Objective: To explore the effects of simultaneous multi-level surgery intervention on the changes of the oxidative stress and the cognitive function in young and middle-aged patients with moderate-severe OSAHS.
Method: One hundred and sixteen young and middle-aged patients with moderate-severe OSAHS received simultaneous multi-level surgery. PSG,malondialdehyde (MDA), advanced oxidation protein products (AOPP) and 8-isoprostaneF2α (8-iso-PGF2α) were tested, together with the evaluation of the questionnaires of Montreal cognitive assessment (MoCA), mini-mental state examination (MMSE) and Epworth sleepiness scale (ESS) before and 6 months after surgery.

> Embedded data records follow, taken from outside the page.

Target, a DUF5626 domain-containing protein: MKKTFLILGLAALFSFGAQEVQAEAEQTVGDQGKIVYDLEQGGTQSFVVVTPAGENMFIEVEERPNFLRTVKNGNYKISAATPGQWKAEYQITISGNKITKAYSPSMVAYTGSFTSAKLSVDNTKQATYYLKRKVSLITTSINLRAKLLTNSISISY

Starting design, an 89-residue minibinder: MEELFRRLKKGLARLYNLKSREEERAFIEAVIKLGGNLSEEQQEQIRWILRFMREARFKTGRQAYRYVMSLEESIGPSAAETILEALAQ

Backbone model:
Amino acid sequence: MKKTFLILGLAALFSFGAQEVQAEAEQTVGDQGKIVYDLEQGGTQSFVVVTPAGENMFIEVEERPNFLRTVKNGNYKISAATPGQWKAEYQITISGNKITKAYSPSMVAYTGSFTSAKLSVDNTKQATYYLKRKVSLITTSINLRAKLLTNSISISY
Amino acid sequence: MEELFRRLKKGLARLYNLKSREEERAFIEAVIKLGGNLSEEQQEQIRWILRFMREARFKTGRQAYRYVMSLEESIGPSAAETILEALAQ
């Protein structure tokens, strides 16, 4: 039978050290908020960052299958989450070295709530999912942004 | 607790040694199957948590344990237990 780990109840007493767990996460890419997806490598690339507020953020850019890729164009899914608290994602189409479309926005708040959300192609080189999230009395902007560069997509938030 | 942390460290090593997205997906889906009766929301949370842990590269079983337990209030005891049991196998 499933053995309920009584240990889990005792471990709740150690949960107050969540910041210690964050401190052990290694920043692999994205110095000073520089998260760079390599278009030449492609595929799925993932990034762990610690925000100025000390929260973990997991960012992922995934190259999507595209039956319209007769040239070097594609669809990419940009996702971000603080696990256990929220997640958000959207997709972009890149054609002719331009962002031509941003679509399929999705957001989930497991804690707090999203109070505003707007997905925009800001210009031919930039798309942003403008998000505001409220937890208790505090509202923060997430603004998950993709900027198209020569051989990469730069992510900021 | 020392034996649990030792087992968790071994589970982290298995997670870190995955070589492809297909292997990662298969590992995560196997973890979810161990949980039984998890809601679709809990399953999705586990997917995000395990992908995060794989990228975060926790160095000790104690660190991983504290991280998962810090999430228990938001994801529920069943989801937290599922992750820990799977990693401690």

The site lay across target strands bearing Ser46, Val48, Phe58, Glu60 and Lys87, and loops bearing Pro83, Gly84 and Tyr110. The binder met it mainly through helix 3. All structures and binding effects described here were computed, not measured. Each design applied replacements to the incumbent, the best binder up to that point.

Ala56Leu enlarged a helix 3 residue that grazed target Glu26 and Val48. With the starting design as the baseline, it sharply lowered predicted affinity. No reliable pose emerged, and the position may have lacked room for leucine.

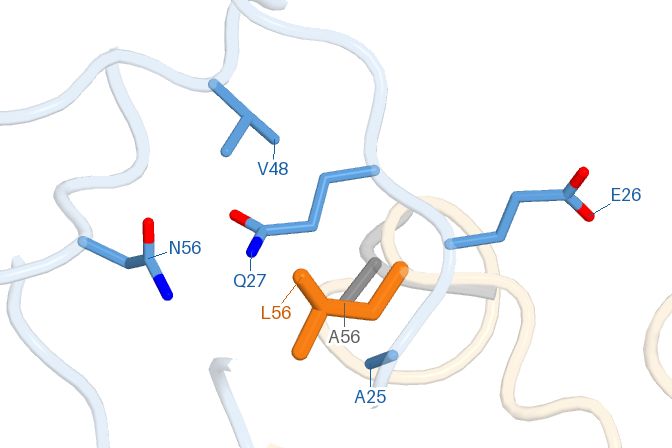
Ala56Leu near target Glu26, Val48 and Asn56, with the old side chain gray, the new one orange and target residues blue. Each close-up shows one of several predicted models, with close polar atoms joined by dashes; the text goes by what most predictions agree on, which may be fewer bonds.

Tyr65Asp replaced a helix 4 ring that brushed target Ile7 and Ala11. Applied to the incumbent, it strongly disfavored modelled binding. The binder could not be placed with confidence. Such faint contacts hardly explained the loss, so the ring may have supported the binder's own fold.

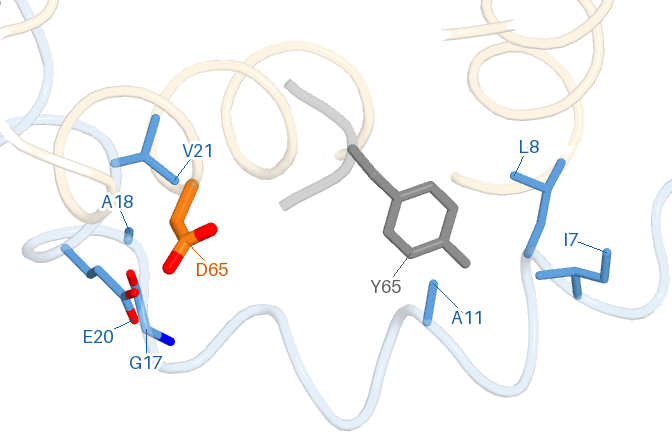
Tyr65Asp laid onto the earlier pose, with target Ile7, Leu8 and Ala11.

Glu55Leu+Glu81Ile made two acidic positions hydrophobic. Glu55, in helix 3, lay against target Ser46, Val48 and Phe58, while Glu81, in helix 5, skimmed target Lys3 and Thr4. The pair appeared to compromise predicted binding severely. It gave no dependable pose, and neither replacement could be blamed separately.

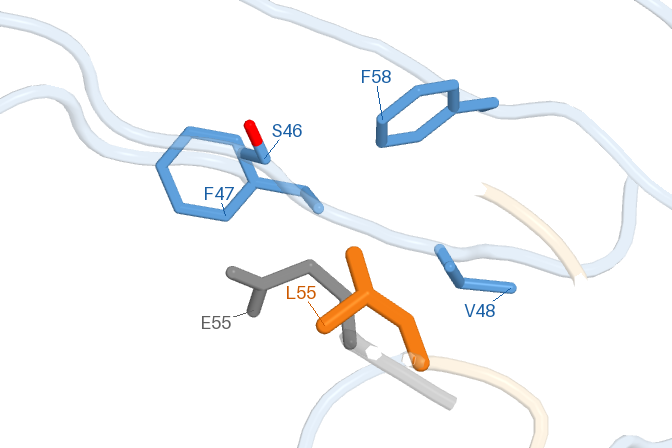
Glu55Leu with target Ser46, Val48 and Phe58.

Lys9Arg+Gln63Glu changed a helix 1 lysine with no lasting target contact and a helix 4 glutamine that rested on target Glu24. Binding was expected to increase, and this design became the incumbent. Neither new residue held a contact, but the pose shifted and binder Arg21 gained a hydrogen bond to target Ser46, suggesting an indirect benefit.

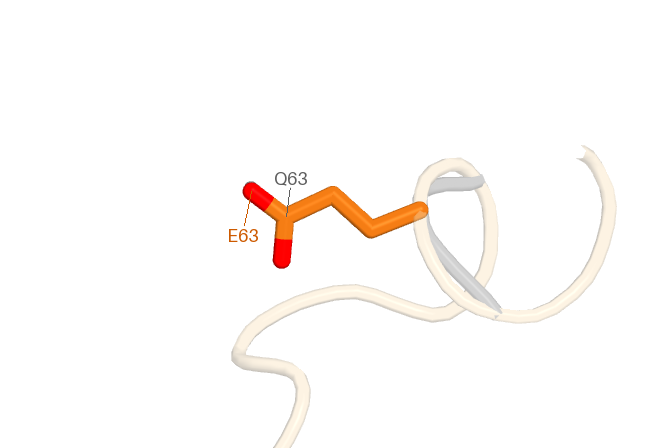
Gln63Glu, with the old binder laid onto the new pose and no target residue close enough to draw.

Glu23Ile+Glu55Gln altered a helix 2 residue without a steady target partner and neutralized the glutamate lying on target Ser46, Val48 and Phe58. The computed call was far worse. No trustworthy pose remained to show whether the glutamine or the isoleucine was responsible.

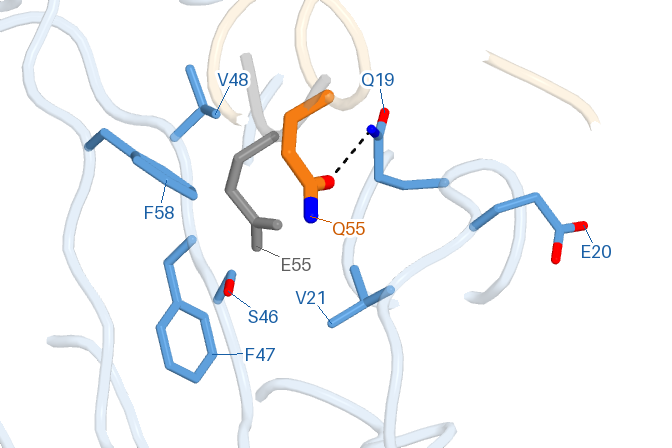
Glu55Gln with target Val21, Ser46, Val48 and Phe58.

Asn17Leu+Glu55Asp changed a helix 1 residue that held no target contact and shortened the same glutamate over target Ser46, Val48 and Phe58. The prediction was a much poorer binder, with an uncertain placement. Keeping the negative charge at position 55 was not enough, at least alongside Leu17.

Result: (1) The AHI, TS90% and LSaO₂ were all improved significantly 6 months after operation. No severe complications were observed in any patient. (2) The preoperative MoCA and MMSE scores were (23.52 ± 2.64) and (26.54 ± 1.07) respectively. The cognitive impairment were detected in OSAHS patients. MoCA was negatively correlated with AHI, TS90%, MDA, AOPP and 8-iso-PGF2a, while positively correlated with LSaO₂ (P < 0.05, r = -0.233, -0.190, -0.256, -0.247, -0.221 and 0.215, respectively). Cognitive impairment was mainly manifested as disorder in the visual space and execu- tive function, memory and delayed recall (mainly short-term memory). (3) MoCA and MMSE scores were both increased (P < 0.05) after the operation. MoCA showed negative correlations with MDA, AOPP, 8-iso-PGF2α, AHI and TS90%, and positive correlation with LSaO₂ (P < 0.05, r = -0.495, -0.463, -0.397, -0.332, -0.292 and 0.336, respectively).
Conclusion: Oxidative stress and cognitive dysfunction are closely related in young and middle-aged patients with Moderate-severe OSAHS. Oxidative stress may play an important role in cognitive function of young and middle-aged patients with Moderate-severe OSAHS. Multi-level surgery can improve oxidative stress so that to improve cognitive impairment.